Когда диспозиция менялась, Алисон говорила с соболезнующим выражением лица и так медленно, словно у Дэниела не доставало интеллекта следовать ее доводам. Ее покровительственный тон опрокидывал его преимущество в такое беспомощное бешенство, что порой он буквально кидался на стену и, рыча, выбегал из комнаты. Это было настоящее общение. Он обожал ее; она любила его; никто из них не замечал роковой разницы.
Алисон окончила университет и стала преподавать, что она терпеть не могла, а Дэниел тем временем писал диссертацию на тему «Концепция служения у Мэлори». Работа была представлена к концу первого года их совместной жизни, они уже обсуждали женитьбу. Беременность все решила. В университете «Золотой Запад» нашлось место ассистента, и молодая семья перебралась в самый большой провинциальный город страны.

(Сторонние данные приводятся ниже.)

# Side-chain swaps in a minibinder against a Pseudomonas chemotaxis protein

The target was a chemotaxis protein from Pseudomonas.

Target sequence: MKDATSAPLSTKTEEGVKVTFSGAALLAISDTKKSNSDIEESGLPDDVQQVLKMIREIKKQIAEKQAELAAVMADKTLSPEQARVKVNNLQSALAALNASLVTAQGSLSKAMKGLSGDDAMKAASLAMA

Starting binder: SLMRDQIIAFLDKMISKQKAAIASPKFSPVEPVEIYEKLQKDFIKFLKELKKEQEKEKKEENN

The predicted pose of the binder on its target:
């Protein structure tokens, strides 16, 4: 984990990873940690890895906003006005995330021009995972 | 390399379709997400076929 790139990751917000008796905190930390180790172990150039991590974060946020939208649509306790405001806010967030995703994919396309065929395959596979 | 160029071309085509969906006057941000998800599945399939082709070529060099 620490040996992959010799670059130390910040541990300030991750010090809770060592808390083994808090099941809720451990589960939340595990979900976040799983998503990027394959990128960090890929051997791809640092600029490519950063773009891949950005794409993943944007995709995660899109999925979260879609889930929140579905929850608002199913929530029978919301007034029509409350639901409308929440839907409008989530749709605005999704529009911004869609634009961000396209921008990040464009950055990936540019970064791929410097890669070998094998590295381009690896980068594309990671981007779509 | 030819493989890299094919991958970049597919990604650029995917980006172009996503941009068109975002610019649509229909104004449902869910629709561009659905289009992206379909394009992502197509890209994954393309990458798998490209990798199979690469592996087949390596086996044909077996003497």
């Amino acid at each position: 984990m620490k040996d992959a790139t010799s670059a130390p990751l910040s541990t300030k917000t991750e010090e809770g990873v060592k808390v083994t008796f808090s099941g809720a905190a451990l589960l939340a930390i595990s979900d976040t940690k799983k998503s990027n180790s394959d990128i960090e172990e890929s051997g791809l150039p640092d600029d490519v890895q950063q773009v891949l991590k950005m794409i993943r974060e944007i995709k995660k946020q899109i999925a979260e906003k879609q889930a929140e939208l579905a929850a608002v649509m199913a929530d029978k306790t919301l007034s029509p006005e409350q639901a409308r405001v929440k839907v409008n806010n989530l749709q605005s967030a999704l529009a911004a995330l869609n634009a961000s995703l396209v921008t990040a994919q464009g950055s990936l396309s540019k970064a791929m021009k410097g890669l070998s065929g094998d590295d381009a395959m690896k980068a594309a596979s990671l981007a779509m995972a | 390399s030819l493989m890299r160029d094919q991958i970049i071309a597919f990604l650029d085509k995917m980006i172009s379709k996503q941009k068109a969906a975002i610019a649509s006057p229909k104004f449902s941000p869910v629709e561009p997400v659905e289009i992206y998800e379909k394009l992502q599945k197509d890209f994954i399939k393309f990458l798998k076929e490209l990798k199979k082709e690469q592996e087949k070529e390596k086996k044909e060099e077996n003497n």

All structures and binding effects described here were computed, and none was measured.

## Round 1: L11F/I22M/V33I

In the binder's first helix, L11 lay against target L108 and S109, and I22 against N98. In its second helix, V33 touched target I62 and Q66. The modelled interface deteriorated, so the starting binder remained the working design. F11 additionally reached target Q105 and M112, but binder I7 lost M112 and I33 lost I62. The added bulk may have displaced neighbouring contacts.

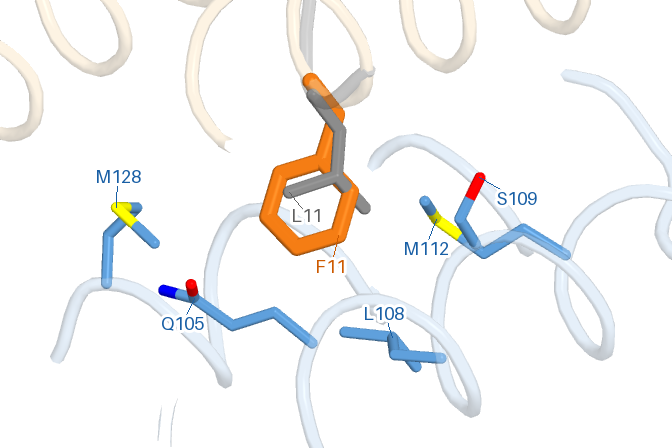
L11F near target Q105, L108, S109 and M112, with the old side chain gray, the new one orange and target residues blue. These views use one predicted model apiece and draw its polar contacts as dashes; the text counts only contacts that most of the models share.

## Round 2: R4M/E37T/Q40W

Сначала Алисон, Дэниел и крошка Эмили, казалось, двигались в одном направлении. Для него внове оказалась работа, для нее — ребенок и старый дом в новом городе. «Золотой Запад» вскоре предложил ему место преподавателя по староанглийской литературе на факультете искусств. У Дэниела появились кое-какие амбиции, и потому он проповедовал терпимость, хотя Алисон выводило из себя, как провинциальное университетское общество относится к женщине с ребенком. На этих своих пижонских вечеринках…

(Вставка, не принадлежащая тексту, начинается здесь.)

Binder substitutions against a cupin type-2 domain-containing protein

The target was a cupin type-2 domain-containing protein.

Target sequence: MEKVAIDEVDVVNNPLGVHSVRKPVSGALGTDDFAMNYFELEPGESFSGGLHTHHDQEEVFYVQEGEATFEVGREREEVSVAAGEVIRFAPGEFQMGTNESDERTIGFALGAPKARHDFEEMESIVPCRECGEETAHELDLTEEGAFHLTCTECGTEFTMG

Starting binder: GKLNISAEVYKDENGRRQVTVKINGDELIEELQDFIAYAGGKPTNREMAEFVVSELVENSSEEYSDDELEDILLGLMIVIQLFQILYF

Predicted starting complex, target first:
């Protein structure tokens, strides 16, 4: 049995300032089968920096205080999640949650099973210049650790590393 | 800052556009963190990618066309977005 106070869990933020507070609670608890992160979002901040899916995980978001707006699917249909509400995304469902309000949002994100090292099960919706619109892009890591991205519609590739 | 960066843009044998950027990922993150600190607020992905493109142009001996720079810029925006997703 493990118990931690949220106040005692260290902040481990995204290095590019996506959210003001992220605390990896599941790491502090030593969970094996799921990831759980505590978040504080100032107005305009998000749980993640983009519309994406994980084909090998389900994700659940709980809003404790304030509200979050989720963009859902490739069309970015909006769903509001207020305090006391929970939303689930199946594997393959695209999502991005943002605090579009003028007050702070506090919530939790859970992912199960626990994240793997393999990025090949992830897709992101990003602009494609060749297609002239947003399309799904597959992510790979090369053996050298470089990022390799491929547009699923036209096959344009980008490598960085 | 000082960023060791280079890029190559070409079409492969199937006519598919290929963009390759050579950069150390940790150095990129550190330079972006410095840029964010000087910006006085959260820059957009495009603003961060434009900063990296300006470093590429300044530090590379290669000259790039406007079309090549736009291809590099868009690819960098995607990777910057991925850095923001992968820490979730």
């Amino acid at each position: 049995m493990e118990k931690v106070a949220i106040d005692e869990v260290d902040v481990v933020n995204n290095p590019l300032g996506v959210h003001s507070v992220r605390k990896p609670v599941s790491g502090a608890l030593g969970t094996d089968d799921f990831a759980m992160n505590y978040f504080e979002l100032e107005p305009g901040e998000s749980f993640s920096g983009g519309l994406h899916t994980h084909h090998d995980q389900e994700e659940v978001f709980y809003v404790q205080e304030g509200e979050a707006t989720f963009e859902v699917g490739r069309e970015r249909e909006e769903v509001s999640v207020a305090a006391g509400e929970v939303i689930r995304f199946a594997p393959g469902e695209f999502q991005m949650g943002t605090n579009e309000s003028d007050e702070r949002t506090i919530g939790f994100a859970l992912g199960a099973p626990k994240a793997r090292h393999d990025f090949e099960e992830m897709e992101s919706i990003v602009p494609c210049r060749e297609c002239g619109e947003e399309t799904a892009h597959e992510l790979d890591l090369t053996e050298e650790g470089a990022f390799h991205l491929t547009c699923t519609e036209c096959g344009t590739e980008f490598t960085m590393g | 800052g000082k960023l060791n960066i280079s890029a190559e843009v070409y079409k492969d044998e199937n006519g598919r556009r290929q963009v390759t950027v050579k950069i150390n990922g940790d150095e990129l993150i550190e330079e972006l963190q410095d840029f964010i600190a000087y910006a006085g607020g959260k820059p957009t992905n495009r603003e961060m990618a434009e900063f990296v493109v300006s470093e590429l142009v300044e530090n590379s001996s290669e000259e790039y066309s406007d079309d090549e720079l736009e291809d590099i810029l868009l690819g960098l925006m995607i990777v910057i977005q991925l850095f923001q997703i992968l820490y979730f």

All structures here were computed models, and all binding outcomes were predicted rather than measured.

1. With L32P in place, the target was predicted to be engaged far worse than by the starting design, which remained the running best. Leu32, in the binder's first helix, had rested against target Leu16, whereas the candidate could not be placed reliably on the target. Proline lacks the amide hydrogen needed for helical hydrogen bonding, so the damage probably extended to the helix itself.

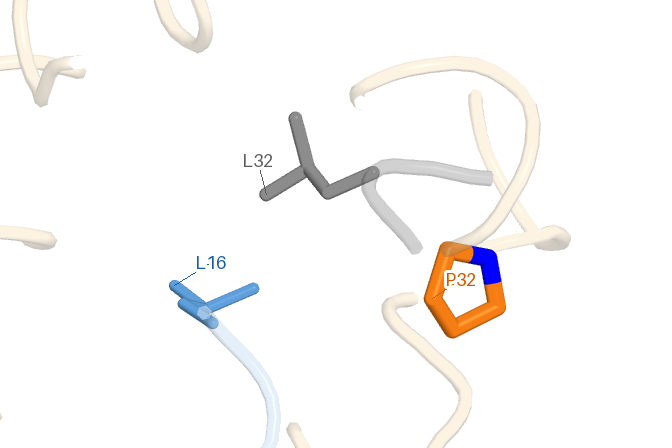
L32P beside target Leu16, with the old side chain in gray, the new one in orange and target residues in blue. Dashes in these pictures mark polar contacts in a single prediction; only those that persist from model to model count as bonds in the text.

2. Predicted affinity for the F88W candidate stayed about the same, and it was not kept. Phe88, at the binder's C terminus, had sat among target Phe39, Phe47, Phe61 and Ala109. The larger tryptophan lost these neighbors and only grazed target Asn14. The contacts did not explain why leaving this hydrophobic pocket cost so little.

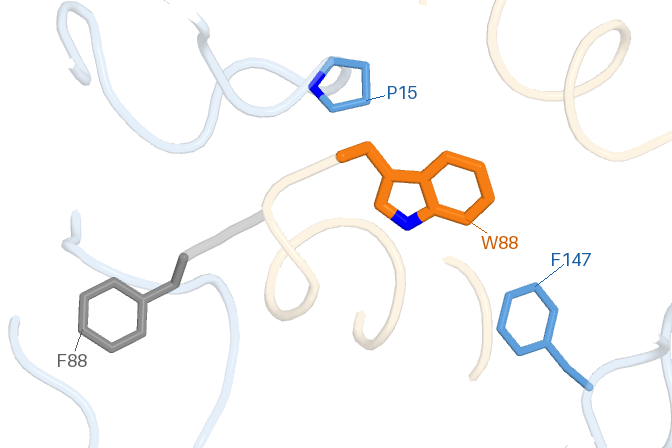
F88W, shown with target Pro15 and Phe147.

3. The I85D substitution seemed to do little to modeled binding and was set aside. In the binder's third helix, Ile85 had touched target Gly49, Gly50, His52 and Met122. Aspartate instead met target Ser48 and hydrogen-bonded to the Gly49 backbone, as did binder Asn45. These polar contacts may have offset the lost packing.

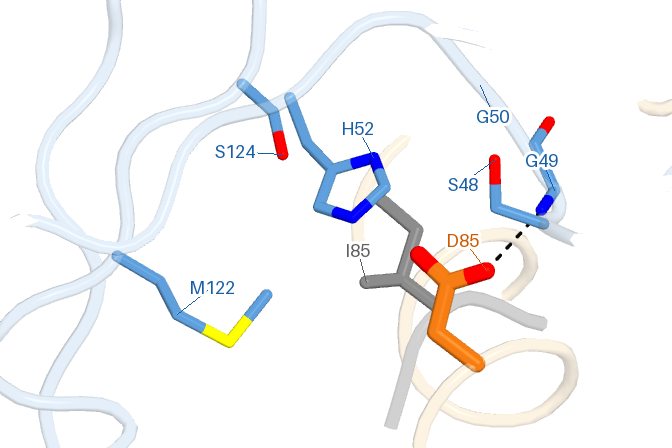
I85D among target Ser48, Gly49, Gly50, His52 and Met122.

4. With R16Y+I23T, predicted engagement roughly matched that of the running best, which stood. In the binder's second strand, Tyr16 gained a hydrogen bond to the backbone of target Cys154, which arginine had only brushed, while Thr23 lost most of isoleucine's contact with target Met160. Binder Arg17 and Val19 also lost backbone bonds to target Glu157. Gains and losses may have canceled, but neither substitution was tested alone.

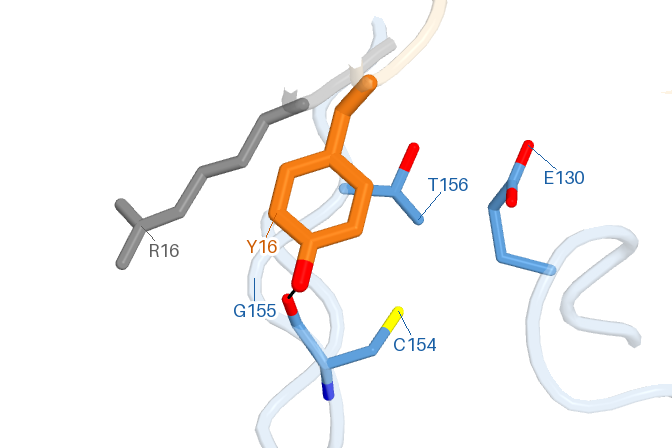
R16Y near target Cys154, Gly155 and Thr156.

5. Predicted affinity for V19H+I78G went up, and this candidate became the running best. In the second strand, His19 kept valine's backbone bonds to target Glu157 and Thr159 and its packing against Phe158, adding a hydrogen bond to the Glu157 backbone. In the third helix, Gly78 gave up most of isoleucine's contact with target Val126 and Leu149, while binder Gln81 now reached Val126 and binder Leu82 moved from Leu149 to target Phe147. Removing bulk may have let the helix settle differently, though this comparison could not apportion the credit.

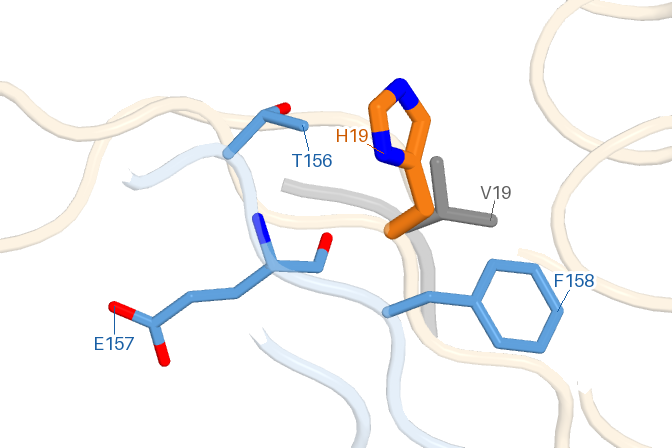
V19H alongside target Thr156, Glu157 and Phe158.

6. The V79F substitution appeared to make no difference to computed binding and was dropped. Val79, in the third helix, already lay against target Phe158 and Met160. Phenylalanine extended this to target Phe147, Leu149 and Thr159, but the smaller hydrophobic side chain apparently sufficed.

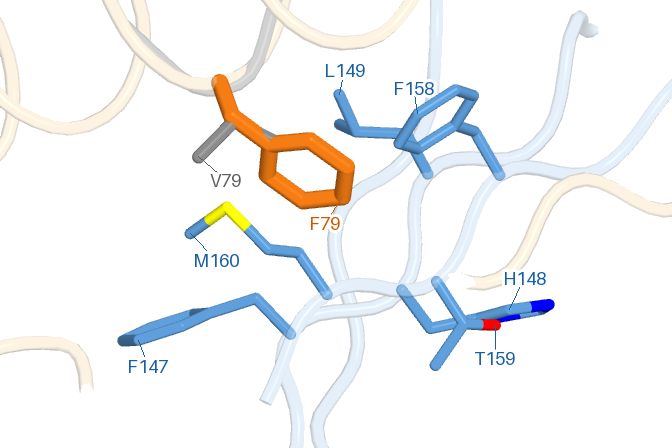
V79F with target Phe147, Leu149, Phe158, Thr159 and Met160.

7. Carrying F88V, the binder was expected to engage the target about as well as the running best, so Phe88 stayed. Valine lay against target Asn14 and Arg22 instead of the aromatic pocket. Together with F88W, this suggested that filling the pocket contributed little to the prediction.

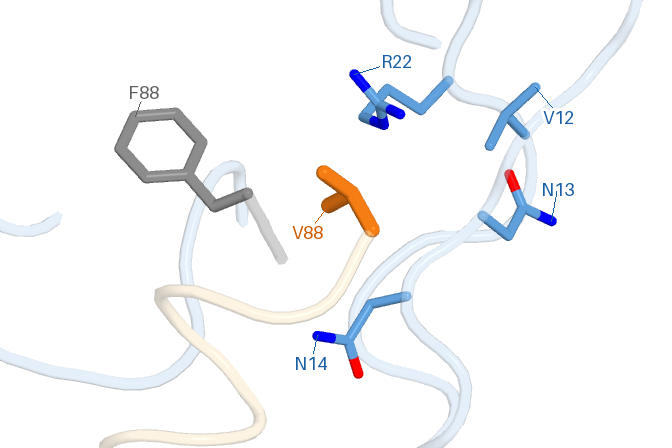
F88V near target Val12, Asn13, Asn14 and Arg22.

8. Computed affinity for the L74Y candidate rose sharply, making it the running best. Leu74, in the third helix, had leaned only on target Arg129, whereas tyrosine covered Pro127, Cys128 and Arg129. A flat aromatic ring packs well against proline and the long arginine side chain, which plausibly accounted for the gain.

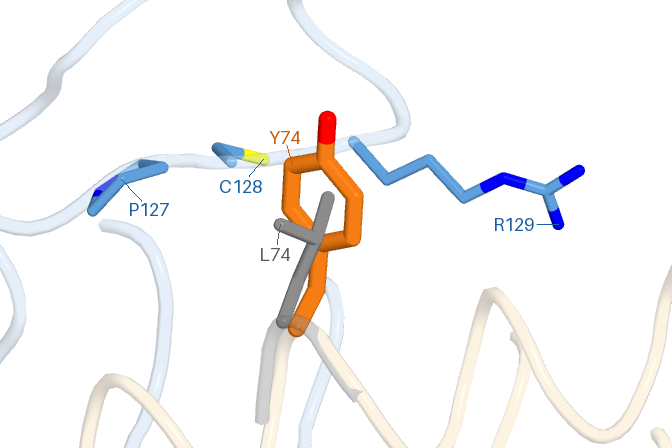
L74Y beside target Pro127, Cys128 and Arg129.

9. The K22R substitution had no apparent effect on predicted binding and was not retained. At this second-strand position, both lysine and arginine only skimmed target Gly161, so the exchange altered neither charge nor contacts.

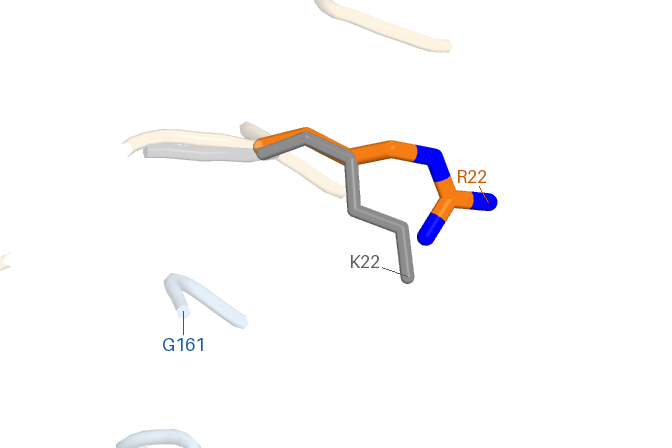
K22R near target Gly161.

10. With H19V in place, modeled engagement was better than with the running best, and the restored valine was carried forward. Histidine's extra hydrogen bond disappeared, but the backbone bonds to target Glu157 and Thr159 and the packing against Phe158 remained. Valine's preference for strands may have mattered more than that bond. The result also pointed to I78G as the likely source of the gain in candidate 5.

«Дэниел, как славно! Заходите. Приятно повидаться. Вы пришли с Дженифер? Дженни?.. Алисон! Прошу прощения. Безнадежен с именами. Проходите, знакомьтесь. Господа, доктор Дэниел О'Холиген, восходящая звезда истории английской литературы в „Золотом Западе“, ведущая сила нашего нового курса, смею сказать, будущий ее руководитель! (Возгласы одобрения.) И его жена, м-м… Алиса. Одну минутку, Дэн. Это макраме, Алиса? Как интересно. Вы сами ведете хозяйство? Отлично, когда есть чем заняться дома. Простите, я должен забрать вашего блестящего мужа на одну минутку. Диана — на кухне, Дженни, почему бы вам не поделиться с ней рецептами?» Он даже погладил ее по голове.
Эмили росла, ходила в школу, Алисон иногда читала свои старые университетские книжки, просто для того, чтобы сохранить интерес, чтобы ее мозг не отказал окончательно. Потом подала документы в университет на заочный курс по праву. «Все равно не примут. Вряд ли сдам экзамены». Учиться ей нравилось. С нетерпением ожидала большую желтую бандероль с книгами, которую ей присылали раз в полмесяца. Закончила год с отличием. Подала документы на второй год на два курса. В следующем — на три. Годы летели как месяцы, как дни, до того теплого мартовского вечера, шесть лет назад…
Она, Дэниел и Эмили, гнали всю дорогу до университета и подъехали со стороны Главного зала как раз к восьми. Как глупо она чувствовала себя во взятой напрокат мантии и великоватой академической шапочке, но, по словам Дэниела, она выглядела потрясающе, и Эмили не сводила с матери благоговейного взгляда.